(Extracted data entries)

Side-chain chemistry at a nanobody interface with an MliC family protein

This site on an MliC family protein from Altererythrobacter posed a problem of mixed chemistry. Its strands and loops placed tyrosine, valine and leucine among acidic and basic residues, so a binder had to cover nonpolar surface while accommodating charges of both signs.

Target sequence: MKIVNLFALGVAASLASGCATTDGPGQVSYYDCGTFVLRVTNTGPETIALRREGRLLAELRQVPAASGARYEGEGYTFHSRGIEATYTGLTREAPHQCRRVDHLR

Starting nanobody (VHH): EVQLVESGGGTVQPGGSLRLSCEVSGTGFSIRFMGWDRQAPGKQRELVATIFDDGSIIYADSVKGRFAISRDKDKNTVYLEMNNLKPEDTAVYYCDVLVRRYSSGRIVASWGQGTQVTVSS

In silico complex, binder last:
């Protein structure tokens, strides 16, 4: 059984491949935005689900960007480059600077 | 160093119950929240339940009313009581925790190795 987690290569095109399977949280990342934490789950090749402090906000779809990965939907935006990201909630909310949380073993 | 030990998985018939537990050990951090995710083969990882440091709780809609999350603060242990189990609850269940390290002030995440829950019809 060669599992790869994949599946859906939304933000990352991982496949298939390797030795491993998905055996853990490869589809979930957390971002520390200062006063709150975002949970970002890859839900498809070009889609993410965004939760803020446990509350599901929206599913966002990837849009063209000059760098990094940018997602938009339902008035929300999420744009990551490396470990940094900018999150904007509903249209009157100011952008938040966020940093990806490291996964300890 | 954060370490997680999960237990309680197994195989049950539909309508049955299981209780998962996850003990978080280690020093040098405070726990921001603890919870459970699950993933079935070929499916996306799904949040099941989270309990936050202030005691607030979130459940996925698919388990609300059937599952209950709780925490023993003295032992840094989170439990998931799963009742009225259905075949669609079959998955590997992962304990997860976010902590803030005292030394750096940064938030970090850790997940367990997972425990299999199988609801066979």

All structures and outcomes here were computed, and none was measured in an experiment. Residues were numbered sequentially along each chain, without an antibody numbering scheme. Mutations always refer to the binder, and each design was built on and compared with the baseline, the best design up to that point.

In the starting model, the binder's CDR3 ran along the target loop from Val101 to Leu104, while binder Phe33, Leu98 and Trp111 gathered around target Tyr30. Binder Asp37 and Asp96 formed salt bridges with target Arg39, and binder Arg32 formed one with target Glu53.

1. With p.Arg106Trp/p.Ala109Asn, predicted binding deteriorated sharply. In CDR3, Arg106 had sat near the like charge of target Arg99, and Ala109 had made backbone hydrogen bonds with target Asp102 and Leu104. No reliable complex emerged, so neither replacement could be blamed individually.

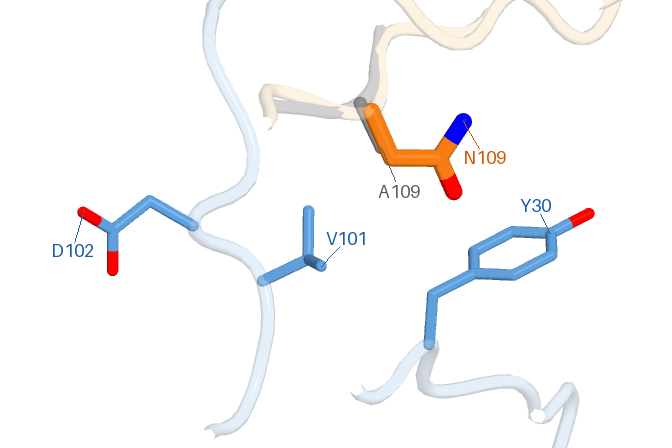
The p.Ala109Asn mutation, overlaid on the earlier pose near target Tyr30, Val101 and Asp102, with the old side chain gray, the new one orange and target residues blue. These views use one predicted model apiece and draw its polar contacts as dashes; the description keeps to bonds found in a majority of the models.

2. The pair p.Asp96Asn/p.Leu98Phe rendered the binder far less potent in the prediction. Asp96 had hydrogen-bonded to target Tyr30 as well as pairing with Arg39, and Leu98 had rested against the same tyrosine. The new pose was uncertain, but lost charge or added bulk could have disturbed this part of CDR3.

* * *

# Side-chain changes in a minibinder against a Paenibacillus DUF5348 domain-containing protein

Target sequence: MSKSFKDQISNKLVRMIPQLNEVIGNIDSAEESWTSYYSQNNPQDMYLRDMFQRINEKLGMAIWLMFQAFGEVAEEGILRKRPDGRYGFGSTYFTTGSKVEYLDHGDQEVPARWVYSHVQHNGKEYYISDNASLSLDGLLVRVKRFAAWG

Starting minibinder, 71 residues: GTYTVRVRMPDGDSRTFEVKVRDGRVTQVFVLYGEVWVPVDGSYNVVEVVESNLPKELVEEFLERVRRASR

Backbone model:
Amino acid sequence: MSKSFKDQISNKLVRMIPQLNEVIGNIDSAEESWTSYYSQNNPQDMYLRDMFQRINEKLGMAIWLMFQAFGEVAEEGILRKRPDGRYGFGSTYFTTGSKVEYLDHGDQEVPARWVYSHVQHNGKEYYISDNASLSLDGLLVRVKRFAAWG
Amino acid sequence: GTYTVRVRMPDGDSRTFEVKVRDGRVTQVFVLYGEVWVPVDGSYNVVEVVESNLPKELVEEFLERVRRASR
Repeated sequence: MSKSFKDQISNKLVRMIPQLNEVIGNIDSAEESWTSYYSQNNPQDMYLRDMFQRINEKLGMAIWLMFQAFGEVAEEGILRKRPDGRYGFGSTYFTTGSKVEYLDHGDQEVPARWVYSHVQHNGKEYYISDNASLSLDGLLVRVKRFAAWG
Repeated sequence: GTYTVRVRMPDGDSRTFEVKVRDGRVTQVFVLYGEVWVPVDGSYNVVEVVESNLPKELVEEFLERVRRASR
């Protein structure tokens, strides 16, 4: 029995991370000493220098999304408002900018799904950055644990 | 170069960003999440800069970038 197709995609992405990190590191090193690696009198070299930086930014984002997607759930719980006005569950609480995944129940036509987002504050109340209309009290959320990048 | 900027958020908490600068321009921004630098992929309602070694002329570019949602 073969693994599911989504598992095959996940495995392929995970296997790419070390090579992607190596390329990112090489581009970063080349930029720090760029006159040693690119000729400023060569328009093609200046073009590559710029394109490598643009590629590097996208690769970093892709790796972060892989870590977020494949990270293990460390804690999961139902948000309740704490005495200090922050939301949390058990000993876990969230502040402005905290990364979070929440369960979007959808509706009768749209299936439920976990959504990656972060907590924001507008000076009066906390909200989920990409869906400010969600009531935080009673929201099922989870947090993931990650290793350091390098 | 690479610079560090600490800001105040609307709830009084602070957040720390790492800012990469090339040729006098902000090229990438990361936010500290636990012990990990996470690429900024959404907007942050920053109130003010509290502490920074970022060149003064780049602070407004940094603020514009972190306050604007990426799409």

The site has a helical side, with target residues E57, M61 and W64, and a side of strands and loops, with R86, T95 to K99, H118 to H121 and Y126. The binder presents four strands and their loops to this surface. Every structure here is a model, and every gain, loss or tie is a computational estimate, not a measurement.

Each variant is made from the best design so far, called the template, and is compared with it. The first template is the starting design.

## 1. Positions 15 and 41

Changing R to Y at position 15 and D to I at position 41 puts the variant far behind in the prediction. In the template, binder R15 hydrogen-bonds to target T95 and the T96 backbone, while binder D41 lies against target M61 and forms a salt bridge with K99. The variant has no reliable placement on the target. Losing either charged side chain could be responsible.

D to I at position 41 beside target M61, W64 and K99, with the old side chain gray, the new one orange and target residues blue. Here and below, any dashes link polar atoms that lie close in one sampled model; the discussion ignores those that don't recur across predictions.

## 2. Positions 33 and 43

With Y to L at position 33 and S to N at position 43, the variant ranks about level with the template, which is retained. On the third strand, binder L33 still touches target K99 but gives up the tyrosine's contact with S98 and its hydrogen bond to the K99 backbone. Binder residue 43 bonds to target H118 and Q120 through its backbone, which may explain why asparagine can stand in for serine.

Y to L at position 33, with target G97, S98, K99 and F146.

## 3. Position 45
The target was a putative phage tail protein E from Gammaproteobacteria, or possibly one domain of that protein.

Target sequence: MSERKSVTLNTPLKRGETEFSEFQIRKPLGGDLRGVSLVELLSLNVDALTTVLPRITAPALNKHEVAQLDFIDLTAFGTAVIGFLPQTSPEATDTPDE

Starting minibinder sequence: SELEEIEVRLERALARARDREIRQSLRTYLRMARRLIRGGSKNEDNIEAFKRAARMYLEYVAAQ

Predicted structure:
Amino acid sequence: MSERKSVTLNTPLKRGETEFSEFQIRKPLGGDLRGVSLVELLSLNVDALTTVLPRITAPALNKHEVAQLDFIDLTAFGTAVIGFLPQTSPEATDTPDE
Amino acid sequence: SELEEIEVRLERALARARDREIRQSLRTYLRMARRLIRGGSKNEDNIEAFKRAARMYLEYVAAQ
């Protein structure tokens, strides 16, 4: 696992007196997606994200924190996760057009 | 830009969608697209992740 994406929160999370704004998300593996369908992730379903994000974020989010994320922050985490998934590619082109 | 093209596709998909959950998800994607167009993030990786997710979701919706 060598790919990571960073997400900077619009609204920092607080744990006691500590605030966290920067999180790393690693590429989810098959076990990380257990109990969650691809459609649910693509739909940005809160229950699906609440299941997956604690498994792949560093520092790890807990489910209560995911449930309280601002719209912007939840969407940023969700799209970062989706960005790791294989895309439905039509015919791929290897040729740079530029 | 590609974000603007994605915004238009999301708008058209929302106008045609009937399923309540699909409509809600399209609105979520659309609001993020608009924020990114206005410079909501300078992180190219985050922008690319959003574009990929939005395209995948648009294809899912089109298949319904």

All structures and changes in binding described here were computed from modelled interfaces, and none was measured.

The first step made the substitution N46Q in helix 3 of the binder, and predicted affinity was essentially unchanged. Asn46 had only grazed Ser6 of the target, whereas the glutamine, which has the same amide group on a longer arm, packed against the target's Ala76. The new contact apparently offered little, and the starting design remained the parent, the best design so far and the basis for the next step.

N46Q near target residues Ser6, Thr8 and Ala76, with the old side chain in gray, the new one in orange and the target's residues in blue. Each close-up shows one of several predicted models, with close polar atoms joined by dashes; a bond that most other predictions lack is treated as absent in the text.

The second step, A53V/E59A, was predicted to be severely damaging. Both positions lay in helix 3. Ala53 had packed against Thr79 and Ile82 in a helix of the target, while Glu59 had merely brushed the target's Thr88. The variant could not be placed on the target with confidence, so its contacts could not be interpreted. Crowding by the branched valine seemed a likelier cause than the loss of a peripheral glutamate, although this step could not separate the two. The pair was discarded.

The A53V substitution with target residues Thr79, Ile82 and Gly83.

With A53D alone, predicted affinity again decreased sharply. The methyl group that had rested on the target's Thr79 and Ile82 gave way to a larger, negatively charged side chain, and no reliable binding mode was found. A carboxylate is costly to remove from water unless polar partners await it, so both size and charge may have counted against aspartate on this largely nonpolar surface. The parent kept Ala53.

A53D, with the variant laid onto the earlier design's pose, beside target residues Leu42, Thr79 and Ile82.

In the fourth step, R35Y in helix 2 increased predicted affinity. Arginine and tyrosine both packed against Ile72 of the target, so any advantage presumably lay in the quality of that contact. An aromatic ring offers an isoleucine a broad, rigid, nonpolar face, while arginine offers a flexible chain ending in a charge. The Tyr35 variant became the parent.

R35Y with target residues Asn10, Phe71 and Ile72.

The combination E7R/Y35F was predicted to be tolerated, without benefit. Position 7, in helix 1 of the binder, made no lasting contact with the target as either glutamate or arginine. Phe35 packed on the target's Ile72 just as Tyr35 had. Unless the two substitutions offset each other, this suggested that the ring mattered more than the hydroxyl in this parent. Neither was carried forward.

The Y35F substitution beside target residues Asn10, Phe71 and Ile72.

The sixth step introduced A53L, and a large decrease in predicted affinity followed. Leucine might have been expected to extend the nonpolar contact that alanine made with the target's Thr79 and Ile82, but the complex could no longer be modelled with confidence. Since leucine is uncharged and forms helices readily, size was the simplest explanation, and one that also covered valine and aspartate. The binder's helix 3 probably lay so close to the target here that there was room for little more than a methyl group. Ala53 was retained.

REQUIRED WORK. Among the records above, only the lines between the line holding "The combination E7R/Y35F" and the line holding "The Y35F substitution", inclusive, are to be output, exactly as written.

SOLUTION TO THE PROBLEM.
The combination E7R/Y35F was predicted to be tolerated, without benefit. Position 7, in helix 1 of the binder, made no lasting contact with the target as either glutamate or arginine. Phe35 packed on the target's Ile72 just as Tyr35 had. Unless the two substitutions offset each other, this suggested that the ring mattered more than the hydroxyl in this parent. Neither was carried forward.

The Y35F substitution beside target residues Asn10, Phe71 and Ile72.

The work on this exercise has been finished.